The path is set now and “digital and green are the two directions to go in”, he added. The construction industry must therefore transform to become sustainable, investing in technology and adopting environment-friendly, recyclable, innovative materials as well as new building and waste management methods. 

“It will need to make an extra effort, more than other industries, in order to change people’s perception,” Moedas continued. “The key to successful innovation is to bring people from outside the industry to bring new ideas and a fresh perspective. So far it’s been the researchers, the labs and the engineers that have brought about change rather than industry leaders.”

There are good examples of smart projects in cities such as Copenhagen or Grenoble and it would be beneficial to “bring together all the individual examples of innovation in different European cities”, added Moedas. 

‘The merging of the digital and physical world has become inevitable now and in 10 years we’ll realise how beneficial that was.’

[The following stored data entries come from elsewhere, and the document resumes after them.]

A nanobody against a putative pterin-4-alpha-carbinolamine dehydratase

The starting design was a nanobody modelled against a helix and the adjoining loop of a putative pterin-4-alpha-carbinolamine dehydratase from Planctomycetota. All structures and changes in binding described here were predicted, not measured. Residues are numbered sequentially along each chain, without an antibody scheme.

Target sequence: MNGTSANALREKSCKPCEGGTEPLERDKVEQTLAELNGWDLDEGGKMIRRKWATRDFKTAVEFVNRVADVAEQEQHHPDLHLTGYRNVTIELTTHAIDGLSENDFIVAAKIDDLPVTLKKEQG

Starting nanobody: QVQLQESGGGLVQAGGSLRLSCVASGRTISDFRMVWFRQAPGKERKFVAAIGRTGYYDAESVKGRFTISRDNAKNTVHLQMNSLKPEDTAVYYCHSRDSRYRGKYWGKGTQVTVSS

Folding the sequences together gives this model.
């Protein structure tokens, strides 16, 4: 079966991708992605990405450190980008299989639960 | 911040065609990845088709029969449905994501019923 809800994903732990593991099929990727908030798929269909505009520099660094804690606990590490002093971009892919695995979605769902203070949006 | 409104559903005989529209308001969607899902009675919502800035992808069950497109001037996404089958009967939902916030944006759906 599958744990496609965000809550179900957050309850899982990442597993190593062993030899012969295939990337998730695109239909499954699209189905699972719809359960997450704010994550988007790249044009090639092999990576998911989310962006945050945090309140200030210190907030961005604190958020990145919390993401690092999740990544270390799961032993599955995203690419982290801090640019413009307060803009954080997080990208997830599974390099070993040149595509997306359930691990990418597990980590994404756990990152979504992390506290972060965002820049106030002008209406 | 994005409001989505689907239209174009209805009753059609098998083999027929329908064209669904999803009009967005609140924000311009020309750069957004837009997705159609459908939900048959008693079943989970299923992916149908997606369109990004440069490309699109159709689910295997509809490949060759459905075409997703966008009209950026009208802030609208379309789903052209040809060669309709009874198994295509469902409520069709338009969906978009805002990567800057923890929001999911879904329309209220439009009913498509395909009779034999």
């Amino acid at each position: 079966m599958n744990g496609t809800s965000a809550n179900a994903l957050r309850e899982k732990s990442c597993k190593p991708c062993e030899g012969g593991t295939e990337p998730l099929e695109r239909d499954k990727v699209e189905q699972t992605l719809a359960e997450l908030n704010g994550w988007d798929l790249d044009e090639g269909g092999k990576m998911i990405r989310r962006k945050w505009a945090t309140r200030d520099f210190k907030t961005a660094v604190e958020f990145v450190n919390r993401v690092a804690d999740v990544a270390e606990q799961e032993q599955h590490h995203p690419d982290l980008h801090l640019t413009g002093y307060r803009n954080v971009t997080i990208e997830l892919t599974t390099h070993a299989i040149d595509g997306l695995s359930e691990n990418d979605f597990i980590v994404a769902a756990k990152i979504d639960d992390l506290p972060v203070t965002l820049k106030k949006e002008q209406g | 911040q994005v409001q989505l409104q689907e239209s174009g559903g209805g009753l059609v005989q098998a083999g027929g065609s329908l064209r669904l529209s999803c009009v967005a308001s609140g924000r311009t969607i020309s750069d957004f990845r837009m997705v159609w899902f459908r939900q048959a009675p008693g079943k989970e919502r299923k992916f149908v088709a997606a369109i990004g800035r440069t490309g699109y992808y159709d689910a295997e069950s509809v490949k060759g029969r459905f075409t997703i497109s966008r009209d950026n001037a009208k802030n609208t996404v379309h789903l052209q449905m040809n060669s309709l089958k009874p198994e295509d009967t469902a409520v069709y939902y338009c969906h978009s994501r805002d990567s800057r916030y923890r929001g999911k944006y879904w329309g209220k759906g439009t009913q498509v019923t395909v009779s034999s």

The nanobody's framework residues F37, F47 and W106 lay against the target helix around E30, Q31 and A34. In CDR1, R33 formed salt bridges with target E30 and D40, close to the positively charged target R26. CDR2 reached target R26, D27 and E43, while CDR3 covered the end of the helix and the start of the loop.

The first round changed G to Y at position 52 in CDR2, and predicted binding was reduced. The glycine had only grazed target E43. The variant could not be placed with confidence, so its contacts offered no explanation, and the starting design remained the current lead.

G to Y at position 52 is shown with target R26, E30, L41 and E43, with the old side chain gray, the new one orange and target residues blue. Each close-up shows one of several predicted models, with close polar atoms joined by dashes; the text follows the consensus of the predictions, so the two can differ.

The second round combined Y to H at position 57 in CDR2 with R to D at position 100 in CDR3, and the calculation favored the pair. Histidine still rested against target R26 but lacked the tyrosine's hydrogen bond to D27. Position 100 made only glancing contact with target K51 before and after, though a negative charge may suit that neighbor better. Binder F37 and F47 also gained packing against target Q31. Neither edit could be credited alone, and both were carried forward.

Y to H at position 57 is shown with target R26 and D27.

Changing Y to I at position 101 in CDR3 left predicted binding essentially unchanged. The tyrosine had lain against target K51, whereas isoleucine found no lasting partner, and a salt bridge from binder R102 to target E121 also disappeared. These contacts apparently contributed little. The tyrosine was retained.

Carlos Moedas, Calouste Gulbenkian Foundation

In Portugal tech start-up Veniam has set up a ‘living laboratory’ in Porto, under which more than 600 vehicles are monitored daily so that urban planning can be improved. 

The pandemic has accelerated and even forced the adoption of digital solutions in schools, universities and hospitals as well as in the work environment, which had been resisted for years.

“The merging of the digital and physical world has become inevitable now and in 10 years we’ll realise how beneficial that was,” said Moedas. “You appreciate the digital, but at the same time the physical experience is more valued and prized.”

Innovation and technology can be used to connect the physical and the digital world. It is not an either/or choice he said: “You need to be comfortable at the intersection of the physical and the digital, you can’t just inhabit one world.”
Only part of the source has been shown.